In 1995 Hubert de Givenchy retired as chief designer of Givenchy at the urging of LVMH’s new owner, Bernard Arnault, since 1989 and presented his last haute couture collection in Paris in July. He was followed by the eccentric Briton John Galliano in early 1996 and, after Galliano’s move to Dior, by the fashion scene’s British enfant terrible at the end of the same year, Alexander McQueen. McQueen created collections in a very different style for Givenchy almost every season, eventually fell over with Bernard Arnault and was released in 2001. McQueen was replaced in 2001 by his compatriot Julien MacDonald, who stayed until 2003. From 2003 to 2006, the British men’s fashion designer Ozwald Boateng created men’s fashion at Givenchy, whose collections were praised by the experts. Galliano, McQueen and MacDonald, with their sometimes daring and inconsistent designs, did not really help to re-establish the Givenchy brand as a sought-after luxury brand. The creations had received a lot of attention, but sales had declined. Hubert de Givenchy described the designs by Galliano and McQueen in 1999 as “the opposite of beauty and elegance”. This changed slowly after two years without a women’s fashion chief designer from 2005.

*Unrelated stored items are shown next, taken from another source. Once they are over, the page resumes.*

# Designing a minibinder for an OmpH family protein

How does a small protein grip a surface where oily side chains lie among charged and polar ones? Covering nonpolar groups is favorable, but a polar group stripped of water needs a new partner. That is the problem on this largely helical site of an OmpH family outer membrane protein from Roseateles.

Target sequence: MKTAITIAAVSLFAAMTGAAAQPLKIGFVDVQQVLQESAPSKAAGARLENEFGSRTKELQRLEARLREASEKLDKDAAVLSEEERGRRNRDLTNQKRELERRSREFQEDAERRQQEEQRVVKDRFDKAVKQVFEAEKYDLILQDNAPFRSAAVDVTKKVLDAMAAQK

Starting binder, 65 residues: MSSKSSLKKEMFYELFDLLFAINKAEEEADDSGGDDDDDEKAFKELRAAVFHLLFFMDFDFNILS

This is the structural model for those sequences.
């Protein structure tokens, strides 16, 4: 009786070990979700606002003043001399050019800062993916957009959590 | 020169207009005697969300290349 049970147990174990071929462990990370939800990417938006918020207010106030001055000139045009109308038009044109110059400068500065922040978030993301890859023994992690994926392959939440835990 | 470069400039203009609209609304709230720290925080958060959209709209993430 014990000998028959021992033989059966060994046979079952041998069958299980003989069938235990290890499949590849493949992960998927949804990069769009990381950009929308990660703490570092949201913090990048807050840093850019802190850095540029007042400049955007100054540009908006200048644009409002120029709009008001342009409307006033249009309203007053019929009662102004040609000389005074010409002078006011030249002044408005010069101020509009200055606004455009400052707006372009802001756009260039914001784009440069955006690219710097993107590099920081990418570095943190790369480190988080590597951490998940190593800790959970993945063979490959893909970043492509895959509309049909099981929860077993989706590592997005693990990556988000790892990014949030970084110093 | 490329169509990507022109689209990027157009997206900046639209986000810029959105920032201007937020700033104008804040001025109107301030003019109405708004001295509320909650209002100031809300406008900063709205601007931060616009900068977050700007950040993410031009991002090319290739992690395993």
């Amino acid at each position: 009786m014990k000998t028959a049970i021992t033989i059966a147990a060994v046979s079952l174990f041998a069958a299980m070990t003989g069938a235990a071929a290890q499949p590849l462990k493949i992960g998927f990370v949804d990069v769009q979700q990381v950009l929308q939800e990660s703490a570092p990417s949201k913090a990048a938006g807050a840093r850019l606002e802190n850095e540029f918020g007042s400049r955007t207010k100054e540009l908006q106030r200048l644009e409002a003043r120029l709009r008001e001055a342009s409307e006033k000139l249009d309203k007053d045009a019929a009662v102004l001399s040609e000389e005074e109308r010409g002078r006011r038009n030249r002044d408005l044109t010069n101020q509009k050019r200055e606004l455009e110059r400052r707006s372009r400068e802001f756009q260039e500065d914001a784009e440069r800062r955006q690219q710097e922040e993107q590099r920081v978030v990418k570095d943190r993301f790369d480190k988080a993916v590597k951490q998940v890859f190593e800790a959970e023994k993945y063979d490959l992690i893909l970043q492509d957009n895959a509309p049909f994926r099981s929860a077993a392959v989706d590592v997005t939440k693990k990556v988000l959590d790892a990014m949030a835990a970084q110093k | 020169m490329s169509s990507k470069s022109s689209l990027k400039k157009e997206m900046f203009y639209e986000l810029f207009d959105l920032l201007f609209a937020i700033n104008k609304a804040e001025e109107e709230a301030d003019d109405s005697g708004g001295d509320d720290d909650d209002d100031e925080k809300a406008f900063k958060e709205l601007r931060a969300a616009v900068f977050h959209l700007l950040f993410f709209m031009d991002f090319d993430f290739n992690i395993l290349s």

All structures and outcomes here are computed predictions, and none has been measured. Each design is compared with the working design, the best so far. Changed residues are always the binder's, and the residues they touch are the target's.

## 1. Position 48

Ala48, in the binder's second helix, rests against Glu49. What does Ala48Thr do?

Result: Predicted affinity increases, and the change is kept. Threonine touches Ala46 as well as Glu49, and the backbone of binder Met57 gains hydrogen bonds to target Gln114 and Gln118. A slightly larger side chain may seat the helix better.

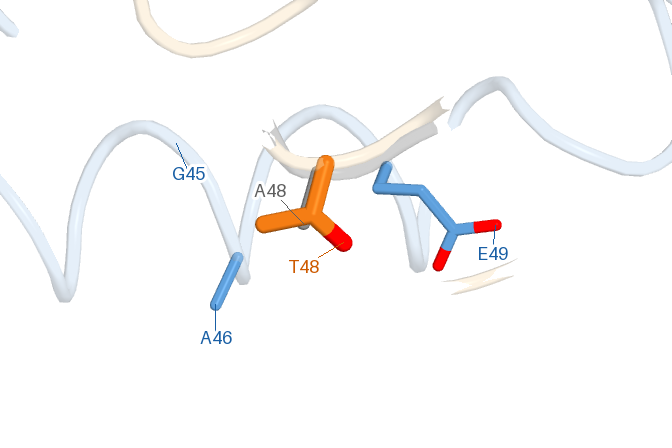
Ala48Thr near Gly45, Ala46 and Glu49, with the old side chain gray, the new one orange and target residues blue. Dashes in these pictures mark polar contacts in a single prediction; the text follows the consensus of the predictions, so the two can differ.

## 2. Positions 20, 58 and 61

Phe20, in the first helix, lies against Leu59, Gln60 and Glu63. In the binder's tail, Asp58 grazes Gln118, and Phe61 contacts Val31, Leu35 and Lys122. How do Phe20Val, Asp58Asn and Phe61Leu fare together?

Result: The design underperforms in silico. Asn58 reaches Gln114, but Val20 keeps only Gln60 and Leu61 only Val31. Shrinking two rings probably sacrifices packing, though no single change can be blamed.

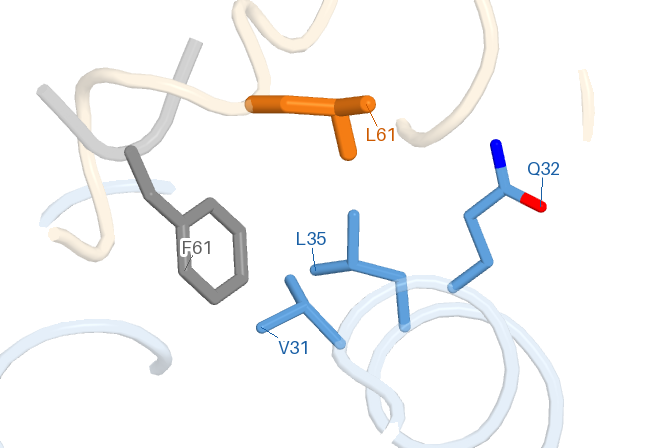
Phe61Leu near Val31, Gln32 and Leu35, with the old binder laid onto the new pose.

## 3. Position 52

From 2005 to 2017, the initially rather unknown Italian Givenchy chief designer Riccardo Tisci was responsible for the haute couture and ready-to-wear collections for women; from 2008 he was also responsible for the men’s fashion of the house. Tisci gave Givenchy a new shine with his fashion collections , praised by the press from 2007, for which he was sometimes influenced by rock ‘n’ roll and Gothic, expanded the accessories collection and created, among other things, the popular Nightingale handbag , Shark boots with folded down flaps and often tops with large format prints. Under Tisci, which promoted the use of social media for Givenchy, Givenchy’s worldwide boutique network was expanded from seven in 2005 to 72 in 2017. In 2008 Givenchy outfitted the singer Madonna with costumes on her Sticky and Sweet tour. In 2009 the Givenchy Redux collection for women debuted, a slightly less expensive second line with bestseller models from previous seasons. Since 2010, Givenchy has no longer presented its haute couture models during fashion shows, but in presentations as a salon de couture for a select audience.